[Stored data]
-------------------------

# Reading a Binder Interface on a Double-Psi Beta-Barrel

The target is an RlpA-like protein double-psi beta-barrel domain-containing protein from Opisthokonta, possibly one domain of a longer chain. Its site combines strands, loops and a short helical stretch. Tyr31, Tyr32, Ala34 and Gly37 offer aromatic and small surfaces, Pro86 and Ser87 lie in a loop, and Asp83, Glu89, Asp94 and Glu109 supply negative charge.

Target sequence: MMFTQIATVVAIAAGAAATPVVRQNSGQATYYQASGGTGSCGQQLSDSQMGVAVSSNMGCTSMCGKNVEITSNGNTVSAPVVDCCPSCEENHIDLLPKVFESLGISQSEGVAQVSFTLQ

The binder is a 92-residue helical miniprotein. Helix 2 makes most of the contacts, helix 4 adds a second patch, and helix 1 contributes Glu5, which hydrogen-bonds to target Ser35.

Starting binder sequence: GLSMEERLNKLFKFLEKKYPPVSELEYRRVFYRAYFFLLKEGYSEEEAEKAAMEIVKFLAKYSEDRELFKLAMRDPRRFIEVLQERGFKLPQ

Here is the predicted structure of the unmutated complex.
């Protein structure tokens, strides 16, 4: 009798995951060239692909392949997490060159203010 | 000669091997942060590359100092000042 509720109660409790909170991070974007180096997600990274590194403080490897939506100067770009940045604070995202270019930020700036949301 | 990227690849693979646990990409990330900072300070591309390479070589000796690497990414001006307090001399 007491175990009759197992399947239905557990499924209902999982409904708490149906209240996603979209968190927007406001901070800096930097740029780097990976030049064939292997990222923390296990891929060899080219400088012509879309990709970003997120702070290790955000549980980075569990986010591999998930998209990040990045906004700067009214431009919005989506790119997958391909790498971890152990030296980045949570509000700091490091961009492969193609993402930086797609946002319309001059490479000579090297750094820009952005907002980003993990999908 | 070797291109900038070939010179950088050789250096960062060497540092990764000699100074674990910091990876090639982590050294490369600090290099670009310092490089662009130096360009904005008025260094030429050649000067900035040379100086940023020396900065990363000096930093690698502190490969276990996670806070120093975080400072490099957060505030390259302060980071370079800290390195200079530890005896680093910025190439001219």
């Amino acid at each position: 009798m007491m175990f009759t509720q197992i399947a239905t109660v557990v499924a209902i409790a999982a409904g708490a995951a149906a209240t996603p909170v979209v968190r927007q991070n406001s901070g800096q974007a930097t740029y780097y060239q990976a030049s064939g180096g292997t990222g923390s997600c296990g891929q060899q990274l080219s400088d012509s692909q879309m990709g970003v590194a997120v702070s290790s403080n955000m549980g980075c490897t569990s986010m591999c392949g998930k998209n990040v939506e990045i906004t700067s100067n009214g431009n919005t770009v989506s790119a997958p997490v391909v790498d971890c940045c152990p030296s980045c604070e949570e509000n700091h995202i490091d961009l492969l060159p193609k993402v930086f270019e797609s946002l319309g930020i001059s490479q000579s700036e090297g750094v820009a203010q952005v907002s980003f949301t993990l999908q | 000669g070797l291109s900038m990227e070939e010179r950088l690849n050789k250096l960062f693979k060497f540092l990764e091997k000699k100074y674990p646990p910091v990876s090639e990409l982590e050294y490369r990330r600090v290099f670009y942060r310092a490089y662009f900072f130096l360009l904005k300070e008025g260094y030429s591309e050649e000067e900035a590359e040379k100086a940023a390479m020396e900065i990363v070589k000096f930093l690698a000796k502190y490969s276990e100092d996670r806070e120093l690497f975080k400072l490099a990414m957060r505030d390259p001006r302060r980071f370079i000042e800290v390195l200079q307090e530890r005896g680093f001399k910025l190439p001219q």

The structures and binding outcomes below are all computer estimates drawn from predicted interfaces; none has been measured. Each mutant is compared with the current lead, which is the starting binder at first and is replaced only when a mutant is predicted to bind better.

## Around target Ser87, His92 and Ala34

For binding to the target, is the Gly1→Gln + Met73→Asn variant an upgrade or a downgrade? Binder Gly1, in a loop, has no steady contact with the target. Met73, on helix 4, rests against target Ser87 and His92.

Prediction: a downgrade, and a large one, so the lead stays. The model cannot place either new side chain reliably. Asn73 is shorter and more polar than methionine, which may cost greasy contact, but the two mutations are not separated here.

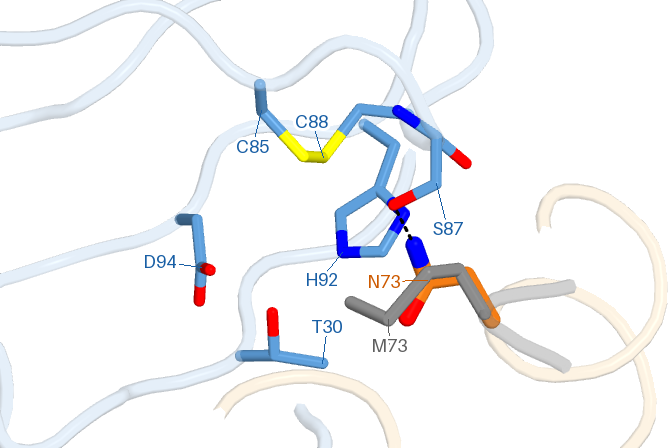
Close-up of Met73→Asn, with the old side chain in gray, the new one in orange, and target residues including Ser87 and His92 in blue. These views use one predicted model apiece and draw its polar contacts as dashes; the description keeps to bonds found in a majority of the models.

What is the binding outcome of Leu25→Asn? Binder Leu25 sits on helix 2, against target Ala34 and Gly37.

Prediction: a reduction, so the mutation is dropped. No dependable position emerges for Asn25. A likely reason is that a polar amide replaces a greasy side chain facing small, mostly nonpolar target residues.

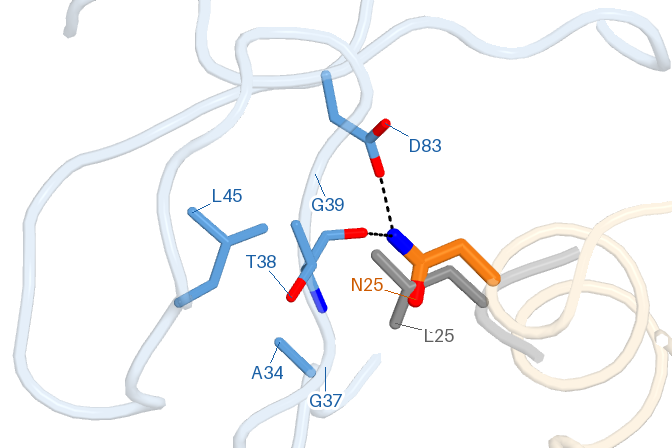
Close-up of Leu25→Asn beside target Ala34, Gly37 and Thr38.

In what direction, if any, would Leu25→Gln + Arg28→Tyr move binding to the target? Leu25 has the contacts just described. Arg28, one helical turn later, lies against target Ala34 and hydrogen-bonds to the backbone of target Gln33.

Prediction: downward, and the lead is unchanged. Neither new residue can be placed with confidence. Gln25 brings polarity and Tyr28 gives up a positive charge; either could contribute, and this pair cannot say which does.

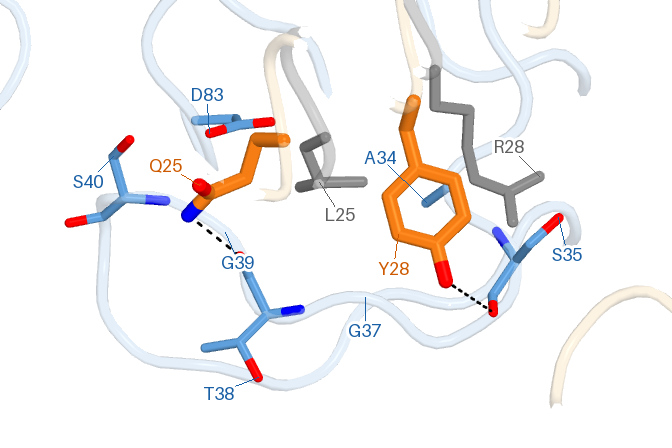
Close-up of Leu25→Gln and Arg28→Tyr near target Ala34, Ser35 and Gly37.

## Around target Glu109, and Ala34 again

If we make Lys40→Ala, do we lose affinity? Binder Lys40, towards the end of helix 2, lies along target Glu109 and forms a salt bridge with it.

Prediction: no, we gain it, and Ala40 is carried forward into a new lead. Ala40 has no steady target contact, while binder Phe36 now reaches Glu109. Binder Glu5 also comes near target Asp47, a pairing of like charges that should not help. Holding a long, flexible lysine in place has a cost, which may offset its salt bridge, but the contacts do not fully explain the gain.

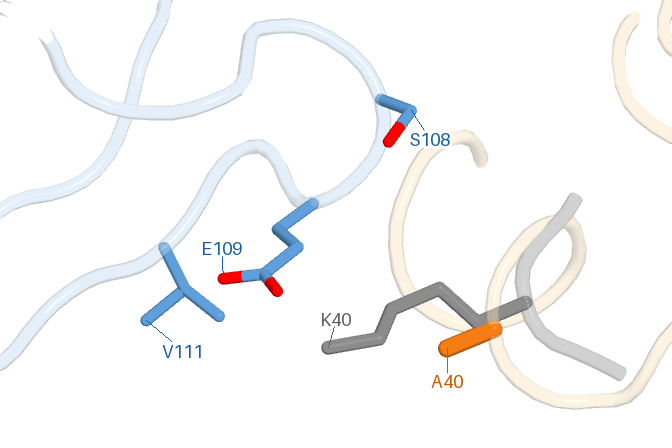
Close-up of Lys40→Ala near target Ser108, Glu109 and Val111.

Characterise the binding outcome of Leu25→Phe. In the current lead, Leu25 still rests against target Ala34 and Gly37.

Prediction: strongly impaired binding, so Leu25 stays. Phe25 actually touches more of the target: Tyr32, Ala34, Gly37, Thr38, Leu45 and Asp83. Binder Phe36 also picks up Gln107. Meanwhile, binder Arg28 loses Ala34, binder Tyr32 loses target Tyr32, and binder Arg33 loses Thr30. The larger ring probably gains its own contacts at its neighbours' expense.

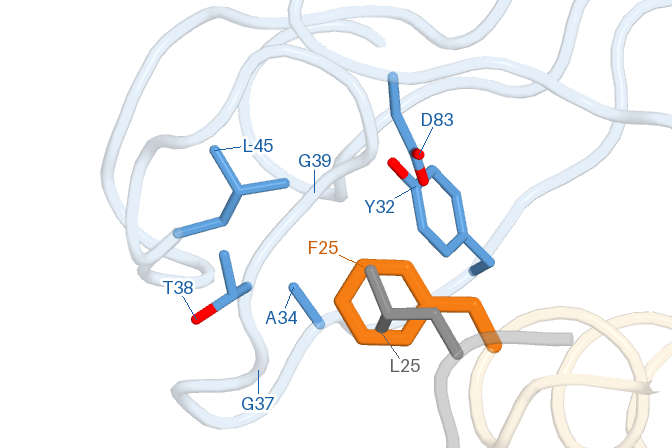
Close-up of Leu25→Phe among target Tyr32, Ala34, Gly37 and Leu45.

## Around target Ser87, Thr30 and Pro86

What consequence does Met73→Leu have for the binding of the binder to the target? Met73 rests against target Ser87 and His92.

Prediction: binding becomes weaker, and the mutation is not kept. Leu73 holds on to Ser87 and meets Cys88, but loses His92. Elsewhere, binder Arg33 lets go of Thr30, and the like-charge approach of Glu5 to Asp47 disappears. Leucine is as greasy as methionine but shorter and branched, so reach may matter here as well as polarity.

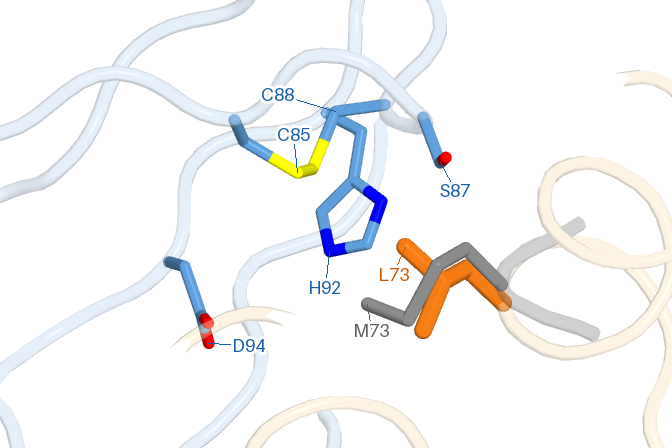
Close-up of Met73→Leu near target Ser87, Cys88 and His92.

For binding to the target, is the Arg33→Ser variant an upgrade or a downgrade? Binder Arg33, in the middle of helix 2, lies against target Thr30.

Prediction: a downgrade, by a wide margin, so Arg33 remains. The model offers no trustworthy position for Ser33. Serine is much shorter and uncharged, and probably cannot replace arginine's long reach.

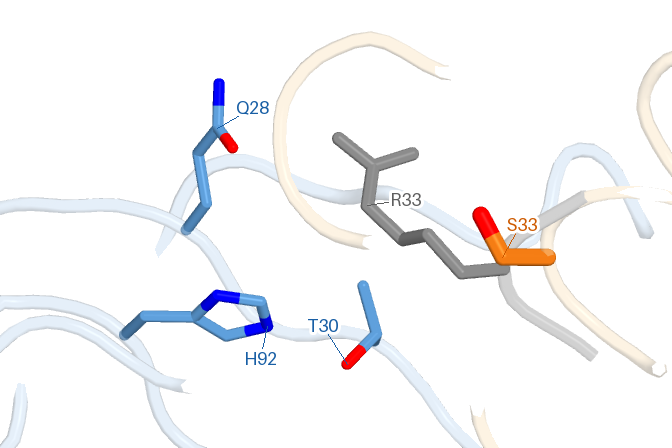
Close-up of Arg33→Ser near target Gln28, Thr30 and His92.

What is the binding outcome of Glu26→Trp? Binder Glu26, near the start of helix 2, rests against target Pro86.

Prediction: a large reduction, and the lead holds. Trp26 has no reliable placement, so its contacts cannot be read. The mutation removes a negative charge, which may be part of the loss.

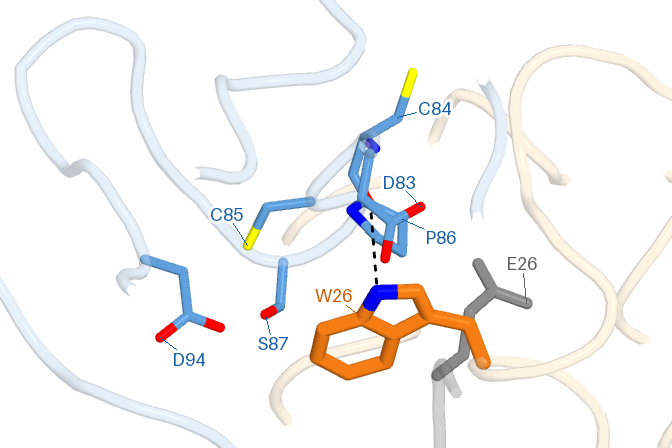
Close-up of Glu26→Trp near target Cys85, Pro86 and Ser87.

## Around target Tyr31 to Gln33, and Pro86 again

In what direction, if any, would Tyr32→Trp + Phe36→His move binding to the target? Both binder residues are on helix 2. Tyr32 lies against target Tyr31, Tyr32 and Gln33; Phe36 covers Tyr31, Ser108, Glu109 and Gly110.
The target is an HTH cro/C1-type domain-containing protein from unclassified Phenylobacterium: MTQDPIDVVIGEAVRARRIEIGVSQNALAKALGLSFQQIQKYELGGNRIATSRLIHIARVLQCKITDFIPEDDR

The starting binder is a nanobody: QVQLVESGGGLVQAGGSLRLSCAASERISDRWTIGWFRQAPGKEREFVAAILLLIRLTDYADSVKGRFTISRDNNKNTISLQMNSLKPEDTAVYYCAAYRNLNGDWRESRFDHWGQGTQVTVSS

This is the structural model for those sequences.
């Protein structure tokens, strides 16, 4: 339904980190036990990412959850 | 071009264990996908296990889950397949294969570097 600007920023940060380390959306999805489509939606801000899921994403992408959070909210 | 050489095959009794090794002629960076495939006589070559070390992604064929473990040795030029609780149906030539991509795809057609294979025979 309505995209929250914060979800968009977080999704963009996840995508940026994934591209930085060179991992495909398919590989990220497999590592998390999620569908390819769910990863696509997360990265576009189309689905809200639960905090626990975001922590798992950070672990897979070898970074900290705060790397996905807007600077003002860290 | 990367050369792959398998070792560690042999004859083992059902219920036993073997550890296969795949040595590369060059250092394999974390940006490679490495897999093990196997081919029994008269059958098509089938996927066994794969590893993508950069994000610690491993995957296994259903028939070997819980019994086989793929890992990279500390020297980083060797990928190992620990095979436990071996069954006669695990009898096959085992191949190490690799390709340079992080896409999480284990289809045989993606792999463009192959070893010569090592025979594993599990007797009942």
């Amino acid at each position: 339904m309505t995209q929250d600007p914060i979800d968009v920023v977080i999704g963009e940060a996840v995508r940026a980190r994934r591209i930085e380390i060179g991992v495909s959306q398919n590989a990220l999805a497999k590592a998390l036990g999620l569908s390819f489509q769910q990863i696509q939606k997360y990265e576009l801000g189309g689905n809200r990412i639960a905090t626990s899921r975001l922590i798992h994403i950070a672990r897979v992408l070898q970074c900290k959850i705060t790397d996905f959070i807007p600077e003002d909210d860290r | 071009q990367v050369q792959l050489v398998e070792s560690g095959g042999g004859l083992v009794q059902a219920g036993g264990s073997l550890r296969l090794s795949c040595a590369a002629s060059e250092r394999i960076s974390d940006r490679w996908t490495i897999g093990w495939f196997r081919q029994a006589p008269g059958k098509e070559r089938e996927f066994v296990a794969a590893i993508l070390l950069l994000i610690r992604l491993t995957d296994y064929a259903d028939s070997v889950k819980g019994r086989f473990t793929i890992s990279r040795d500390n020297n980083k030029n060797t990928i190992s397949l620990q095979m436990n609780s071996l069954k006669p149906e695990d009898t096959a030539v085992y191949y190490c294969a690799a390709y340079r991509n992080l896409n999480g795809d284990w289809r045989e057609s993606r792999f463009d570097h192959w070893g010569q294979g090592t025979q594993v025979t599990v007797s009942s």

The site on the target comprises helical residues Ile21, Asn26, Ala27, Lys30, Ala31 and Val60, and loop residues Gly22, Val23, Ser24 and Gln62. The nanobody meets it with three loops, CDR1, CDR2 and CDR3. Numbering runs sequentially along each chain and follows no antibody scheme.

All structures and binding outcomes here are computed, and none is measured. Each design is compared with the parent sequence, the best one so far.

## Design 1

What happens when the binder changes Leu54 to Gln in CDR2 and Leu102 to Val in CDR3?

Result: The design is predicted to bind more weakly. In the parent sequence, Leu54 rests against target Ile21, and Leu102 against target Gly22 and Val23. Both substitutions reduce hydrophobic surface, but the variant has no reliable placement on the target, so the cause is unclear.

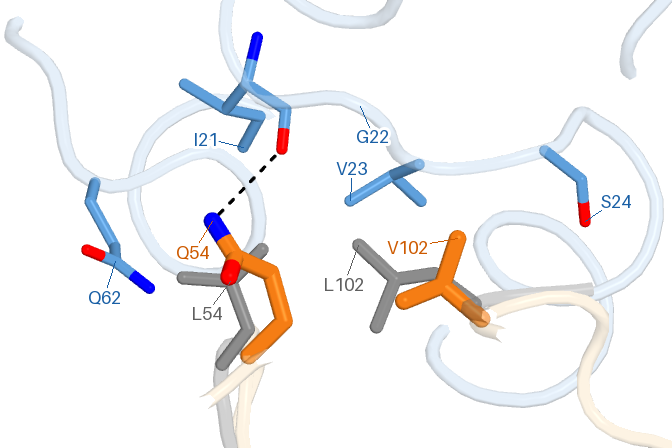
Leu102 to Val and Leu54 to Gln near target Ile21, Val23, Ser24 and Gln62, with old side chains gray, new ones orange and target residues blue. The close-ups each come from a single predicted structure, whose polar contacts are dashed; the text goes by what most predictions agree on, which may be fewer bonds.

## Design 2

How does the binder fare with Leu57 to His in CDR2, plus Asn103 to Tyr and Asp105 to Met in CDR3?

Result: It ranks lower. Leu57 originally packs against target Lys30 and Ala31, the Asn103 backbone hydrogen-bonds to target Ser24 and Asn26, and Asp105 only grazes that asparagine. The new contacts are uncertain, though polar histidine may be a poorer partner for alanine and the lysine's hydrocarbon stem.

-------------------------

| Requirement |
Please copy the lines above exactly, starting at the line that holds "In what direction, if any, would Leu25→Gln" and ending at the line that holds "Characterise the binding"; include both, but no pictures.

| Answer space |
In what direction, if any, would Leu25→Gln + Arg28→Tyr move binding to the target? Leu25 has the contacts just described. Arg28, one helical turn later, lies against target Ala34 and hydrogen-bonds to the backbone of target Gln33.

Prediction: downward, and the lead is unchanged. Neither new residue can be placed with confidence. Gln25 brings polarity and Tyr28 gives up a positive charge; either could contribute, and this pair cannot say which does.

Close-up of Leu25→Gln and Arg28→Tyr near target Ala34, Ser35 and Gly37.

## Around target Glu109, and Ala34 again

If we make Lys40→Ala, do we lose affinity? Binder Lys40, towards the end of helix 2, lies along target Glu109 and forms a salt bridge with it.

Prediction: no, we gain it, and Ala40 is carried forward into a new lead. Ala40 has no steady target contact, while binder Phe36 now reaches Glu109. Binder Glu5 also comes near target Asp47, a pairing of like charges that should not help. Holding a long, flexible lysine in place has a cost, which may offset its salt bridge, but the contacts do not fully explain the gain.

Close-up of Lys40→Ala near target Ser108, Glu109 and Val111.

Characterise the binding outcome of Leu25→Phe. In the current lead, Leu25 still rests against target Ala34 and Gly37.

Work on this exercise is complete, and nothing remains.